For most of our first ten years of marriage Joyce and I had a regular routine when we bought groceries together. Joyce would prepare a shopping list organized by relative importance with the “must-have” things listed first and those things wanted but not essential, last. She would then figure out how much money we could afford to spend on food that week. I would bring a calculator. As we wandered back and forth across the store, working our way down the list, I would keep a running total of how much we had spent. When we reached the amount that was budgeted for food (having made an allowance for sales tax) we headed to the checkout. Back then we were thankful when the money lasted longer than the shopping list. It’s been a long time since we had to take a calculator to the grocery store. Our expectations are now greater. We take more for granted.

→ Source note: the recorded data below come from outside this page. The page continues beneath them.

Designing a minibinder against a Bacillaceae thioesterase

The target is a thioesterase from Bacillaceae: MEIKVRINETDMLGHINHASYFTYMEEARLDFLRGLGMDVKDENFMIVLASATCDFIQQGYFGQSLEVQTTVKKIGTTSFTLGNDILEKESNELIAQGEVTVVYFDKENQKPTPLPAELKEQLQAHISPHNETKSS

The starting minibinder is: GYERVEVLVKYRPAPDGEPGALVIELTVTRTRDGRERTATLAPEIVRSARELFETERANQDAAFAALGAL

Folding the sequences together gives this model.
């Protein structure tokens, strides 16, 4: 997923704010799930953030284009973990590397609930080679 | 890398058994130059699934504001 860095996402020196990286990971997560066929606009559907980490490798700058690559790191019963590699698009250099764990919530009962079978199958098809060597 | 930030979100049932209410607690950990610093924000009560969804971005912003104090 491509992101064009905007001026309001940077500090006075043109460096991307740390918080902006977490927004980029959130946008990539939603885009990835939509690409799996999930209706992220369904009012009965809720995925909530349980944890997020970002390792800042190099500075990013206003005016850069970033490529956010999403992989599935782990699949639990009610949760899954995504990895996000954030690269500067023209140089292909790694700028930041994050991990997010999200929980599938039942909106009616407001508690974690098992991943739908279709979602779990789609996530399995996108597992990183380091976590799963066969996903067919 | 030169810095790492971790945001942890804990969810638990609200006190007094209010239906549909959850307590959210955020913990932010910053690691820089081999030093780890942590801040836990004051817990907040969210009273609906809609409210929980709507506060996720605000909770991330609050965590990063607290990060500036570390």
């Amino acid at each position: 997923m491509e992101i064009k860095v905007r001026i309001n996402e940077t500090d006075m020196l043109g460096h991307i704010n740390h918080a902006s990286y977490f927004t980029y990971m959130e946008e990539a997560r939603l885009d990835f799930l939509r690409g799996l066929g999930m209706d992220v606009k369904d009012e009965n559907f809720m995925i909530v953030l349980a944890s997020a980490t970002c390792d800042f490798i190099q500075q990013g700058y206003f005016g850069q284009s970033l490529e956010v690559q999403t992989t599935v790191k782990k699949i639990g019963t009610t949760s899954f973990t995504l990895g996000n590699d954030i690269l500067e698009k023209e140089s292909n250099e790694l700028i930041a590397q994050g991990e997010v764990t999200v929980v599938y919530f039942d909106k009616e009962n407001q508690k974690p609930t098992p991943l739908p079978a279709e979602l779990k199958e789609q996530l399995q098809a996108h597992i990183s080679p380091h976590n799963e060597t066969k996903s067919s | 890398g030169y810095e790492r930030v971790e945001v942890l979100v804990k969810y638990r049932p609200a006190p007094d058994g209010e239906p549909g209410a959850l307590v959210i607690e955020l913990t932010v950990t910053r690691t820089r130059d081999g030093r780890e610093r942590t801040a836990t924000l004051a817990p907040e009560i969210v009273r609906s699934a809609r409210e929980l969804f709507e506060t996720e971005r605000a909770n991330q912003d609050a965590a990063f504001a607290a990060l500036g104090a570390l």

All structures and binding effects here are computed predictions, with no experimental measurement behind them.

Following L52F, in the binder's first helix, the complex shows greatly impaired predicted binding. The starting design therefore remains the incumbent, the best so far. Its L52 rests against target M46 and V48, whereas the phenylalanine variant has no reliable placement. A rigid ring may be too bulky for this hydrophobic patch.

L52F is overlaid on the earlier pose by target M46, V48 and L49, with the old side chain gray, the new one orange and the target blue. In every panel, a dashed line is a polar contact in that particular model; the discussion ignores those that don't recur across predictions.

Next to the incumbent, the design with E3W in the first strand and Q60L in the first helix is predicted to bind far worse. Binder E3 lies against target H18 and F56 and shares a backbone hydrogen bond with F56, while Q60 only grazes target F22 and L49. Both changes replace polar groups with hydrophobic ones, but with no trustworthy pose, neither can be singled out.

Tennessee Williams once said, “You can be young without money, but you can't be old without it.” I think old Tennessee was on to something. You can delight a young child for hours with nothing more than the cardboard box that a refrigerator or washing machine was shipped in. What parent has not watched a toddler find more amusement with torn wrapping paper than the gift it once enclosed? Why must the day come when we open that package and ask ourselves, “I wonder how much this cost?”

Our accumulations, our expectations, and our sense of entitlement all color our sense of gratitude and thanksgiving. But so does loss.

Few of us think to daily thank God for our health until our health is in jeopardy. We are not likely to offer up a prayer of thanksgiving, “Thank you, Holy Father, for my healthy heart, lungs, breasts, prostate, liver, ovaries, __________ (fill in your favorite organ) until you are shaken by the fear that good health may not be something you can take for granted. But having once known that awful dread, only to be reassured that good health is indeed still yours, you suddenly find yourself face down on the ground thanking a merciful God for sparing you disease and maybe even death.

But lost health is not the only thing that can change our perception and alter what constitutes thankfulness. For years on end we may take for granted the presence of our children or grandchildren as we celebrate holidays, birthdays or the like. Then life’s circumstances change. Once familiar faces at our holiday table are suddenly far away. And too late, we are aware of what we should have been thankful for all along but only in retrospect—made finally conscious by its loss.

Between now and Thanksgiving Day our Rivermont Avenue family will be deeply involved in collecting, wrapping, and shipping Operation Christmas Child shoe boxes. We have all been moved by the stories of the profound gratitude that these simple gifts generate in the hearts of poor children around the world. Gifts that our own kids would take for granted fill these children of the Majority World with joy, wonder, and profound thanks. We will bless them by these gifts. May they, in turn, bless us with their example of thanksgiving.

Thanksgiving Day will soon be upon us.

What does it take to make you thankful?